Gasoline prices in the United States rose 6.65 cents per gallon over a two-week period, carried by the rise in crude oil prices stemming from the turmoil in Libya, an industry analyst said.
The national average for a gallon of self-serve, regular gasoline was $3.57 on March 18, according to the Lundberg Survey of about 2,500 gas stations.
The 6.65-cent increase came two weeks after gasoline prices jumped almost 33 cents in the prior two-week period, according to survey editor Trilby Lundberg.
"This is the rest of what crude oil prices did to gasoline, as violence and protest in varying degrees swept through" oil-producing countries in the Middle East and Africa, Lundberg said in an interview on Sunday.
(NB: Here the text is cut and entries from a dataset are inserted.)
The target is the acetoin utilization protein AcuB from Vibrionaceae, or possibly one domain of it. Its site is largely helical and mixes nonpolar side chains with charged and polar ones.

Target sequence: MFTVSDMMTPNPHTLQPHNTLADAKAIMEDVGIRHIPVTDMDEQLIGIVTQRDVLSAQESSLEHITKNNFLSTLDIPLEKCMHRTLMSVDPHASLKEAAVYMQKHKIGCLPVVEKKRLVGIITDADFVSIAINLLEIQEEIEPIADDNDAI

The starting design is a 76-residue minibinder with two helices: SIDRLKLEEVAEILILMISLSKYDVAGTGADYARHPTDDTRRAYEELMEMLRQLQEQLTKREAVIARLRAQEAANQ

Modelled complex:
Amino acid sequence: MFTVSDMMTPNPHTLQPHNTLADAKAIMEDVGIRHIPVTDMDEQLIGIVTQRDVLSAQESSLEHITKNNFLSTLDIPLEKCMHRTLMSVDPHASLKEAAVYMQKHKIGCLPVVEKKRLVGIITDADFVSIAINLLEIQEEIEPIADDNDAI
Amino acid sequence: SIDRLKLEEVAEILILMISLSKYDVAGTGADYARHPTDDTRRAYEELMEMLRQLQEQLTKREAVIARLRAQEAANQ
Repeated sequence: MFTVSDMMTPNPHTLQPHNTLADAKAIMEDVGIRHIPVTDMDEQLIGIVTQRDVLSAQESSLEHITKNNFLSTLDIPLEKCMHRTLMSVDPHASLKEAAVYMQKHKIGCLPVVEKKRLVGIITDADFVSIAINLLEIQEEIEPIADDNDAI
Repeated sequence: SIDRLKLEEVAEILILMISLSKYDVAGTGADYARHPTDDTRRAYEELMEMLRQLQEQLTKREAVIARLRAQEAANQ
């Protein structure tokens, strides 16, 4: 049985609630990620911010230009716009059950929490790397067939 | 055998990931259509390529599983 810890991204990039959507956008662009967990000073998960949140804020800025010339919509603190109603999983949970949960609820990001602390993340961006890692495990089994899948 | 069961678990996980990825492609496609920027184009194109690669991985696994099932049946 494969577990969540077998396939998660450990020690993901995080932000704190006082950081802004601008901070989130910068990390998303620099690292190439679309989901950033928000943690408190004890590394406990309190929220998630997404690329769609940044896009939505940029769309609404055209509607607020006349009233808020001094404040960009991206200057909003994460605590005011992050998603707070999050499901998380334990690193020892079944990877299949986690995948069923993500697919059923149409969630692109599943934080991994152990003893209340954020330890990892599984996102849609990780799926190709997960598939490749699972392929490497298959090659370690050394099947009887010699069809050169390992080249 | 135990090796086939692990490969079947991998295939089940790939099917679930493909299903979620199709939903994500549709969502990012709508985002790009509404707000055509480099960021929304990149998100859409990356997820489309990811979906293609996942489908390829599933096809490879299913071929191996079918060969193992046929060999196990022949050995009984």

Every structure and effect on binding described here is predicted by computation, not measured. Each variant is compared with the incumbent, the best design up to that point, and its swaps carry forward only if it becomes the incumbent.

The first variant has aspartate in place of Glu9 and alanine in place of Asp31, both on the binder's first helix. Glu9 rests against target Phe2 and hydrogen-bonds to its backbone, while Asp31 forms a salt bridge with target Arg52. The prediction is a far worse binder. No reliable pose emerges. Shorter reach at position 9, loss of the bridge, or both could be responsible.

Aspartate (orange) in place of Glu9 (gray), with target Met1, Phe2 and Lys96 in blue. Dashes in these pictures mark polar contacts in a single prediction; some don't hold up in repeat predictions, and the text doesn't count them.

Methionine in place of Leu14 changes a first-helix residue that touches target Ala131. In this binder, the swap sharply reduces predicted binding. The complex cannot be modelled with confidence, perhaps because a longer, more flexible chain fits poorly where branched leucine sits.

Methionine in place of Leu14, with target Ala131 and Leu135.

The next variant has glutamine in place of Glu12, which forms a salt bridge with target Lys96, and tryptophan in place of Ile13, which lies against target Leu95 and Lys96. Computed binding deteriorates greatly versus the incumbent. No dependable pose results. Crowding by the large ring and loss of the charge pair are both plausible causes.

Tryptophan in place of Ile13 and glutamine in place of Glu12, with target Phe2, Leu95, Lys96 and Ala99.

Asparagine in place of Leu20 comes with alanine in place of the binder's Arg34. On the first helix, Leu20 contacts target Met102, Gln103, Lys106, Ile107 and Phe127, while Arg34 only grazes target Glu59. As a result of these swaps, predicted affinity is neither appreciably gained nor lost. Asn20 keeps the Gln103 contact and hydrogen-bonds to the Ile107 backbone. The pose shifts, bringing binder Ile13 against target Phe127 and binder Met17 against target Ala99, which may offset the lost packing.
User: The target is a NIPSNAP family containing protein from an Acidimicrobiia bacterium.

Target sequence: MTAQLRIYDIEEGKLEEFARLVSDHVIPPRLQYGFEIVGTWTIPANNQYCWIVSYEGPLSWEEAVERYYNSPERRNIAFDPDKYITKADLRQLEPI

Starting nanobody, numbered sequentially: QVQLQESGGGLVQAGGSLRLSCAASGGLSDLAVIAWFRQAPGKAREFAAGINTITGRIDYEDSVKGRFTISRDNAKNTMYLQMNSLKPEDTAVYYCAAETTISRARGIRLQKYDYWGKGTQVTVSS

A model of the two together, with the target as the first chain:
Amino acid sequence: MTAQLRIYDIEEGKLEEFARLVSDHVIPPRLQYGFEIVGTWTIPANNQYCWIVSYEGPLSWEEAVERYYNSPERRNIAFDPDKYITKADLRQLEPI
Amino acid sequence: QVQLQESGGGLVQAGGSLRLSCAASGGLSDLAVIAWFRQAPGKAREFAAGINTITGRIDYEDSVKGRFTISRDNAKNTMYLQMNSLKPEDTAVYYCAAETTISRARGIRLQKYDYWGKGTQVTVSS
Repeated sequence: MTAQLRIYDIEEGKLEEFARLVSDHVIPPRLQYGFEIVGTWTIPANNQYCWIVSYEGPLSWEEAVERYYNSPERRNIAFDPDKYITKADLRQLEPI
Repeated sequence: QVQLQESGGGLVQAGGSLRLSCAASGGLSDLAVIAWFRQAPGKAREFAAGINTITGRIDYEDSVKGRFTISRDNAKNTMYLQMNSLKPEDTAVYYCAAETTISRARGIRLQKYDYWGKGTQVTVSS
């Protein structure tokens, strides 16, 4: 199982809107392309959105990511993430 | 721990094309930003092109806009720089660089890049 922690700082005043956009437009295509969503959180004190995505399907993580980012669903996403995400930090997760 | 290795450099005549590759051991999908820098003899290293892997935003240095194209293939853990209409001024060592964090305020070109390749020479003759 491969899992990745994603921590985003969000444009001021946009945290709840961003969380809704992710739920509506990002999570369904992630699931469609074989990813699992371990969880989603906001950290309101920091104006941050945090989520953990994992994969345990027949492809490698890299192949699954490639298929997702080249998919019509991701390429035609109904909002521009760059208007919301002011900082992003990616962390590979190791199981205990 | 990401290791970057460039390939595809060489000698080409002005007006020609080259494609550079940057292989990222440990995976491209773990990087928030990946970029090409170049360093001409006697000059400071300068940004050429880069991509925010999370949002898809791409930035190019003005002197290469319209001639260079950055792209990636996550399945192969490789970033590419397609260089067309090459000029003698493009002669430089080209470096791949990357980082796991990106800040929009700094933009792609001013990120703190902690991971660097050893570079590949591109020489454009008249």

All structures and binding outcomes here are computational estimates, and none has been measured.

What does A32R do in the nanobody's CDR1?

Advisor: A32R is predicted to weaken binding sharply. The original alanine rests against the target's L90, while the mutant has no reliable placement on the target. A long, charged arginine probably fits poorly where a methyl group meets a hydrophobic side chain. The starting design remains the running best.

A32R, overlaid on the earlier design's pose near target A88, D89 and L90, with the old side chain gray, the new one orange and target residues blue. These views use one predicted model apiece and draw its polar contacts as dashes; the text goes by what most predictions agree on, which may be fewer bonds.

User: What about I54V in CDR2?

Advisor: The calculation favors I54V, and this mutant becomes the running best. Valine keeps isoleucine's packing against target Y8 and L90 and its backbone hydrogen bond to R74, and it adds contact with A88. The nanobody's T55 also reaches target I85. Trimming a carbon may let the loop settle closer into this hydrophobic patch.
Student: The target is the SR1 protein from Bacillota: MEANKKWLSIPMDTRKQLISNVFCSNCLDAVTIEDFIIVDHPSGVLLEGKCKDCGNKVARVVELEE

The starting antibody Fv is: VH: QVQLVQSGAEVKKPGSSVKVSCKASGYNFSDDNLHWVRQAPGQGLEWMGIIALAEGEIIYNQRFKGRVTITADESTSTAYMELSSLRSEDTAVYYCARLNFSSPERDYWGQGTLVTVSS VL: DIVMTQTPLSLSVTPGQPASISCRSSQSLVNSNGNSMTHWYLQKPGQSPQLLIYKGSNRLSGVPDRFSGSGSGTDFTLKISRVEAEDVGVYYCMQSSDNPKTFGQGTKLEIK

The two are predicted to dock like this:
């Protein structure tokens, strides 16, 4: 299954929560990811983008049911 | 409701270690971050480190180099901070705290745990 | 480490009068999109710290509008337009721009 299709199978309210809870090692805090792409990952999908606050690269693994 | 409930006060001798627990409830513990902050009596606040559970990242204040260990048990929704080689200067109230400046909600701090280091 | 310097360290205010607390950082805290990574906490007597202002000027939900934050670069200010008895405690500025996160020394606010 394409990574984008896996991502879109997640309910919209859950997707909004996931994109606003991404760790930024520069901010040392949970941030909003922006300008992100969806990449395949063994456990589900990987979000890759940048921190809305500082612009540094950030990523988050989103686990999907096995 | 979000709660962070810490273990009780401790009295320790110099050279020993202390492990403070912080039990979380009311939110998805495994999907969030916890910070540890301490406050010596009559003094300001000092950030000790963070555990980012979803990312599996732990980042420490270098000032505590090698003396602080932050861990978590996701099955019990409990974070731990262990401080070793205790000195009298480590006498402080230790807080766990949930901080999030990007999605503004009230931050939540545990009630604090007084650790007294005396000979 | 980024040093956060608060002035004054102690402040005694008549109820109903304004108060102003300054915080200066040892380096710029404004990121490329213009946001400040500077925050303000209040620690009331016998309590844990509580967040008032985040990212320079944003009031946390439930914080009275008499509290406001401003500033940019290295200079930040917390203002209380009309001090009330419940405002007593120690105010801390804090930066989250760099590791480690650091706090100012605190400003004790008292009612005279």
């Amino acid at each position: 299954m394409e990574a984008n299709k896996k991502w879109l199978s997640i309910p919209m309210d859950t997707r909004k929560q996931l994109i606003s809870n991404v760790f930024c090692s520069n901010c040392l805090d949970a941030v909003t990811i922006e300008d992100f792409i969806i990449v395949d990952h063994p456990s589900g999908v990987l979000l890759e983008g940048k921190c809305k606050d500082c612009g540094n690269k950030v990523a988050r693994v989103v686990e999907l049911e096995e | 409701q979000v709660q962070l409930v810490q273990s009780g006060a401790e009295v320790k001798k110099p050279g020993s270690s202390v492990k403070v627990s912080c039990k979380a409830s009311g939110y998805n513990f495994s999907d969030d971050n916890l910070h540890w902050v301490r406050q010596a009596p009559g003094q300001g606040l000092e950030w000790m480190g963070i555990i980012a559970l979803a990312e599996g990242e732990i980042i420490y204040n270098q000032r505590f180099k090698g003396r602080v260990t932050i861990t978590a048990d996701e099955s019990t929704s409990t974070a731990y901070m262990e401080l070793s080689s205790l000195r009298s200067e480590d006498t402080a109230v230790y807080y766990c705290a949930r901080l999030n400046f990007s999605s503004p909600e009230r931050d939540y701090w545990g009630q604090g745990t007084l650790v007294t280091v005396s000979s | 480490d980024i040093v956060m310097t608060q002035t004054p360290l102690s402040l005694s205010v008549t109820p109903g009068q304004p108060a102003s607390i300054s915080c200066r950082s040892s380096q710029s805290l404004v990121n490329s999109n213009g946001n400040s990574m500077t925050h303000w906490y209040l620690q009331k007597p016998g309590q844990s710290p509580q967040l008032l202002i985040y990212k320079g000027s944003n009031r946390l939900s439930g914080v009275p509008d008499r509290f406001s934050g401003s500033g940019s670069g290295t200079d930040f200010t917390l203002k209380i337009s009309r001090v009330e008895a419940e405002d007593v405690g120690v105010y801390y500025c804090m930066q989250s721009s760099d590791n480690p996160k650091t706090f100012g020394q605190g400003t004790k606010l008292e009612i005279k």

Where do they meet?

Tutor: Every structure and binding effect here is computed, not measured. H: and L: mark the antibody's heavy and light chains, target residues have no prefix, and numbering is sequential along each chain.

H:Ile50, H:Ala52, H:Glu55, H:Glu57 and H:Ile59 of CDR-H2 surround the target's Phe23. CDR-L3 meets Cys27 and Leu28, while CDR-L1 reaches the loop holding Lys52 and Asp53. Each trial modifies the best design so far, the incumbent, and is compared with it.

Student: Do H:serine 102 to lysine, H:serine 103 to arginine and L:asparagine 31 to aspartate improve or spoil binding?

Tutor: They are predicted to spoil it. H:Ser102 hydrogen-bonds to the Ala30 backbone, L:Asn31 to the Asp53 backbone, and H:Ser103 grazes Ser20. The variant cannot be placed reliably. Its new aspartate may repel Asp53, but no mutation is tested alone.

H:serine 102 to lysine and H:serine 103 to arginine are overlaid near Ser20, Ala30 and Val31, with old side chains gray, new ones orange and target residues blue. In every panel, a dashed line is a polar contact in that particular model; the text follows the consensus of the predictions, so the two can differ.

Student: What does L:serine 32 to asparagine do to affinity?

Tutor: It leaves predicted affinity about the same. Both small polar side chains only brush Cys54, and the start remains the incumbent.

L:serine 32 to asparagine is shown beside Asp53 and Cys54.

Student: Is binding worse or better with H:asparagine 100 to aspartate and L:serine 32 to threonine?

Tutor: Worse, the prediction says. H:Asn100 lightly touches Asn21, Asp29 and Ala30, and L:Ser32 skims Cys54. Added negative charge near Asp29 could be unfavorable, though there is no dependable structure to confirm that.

Prices in crude oil "declined somewhat in the last two weeks," she said, citing some traders' fears that the earthquake, tsunami and nuclear crisis in Japan "might mean economic devastation."
But after U.S. and European forces started a military intervention in Libya this weekend, oil prices may be headed for another spike, according to Lundberg.
"This weekend the world has changed. ... Instead of seeing the end of the price rise coming up, or even a decline, we might see a resumption of the climb at the pump," she said.
The current average price is nearly 76 cents above the year-ago level, but is still about 54 cents below the all-time high of $4.1124 on July 11, 2008.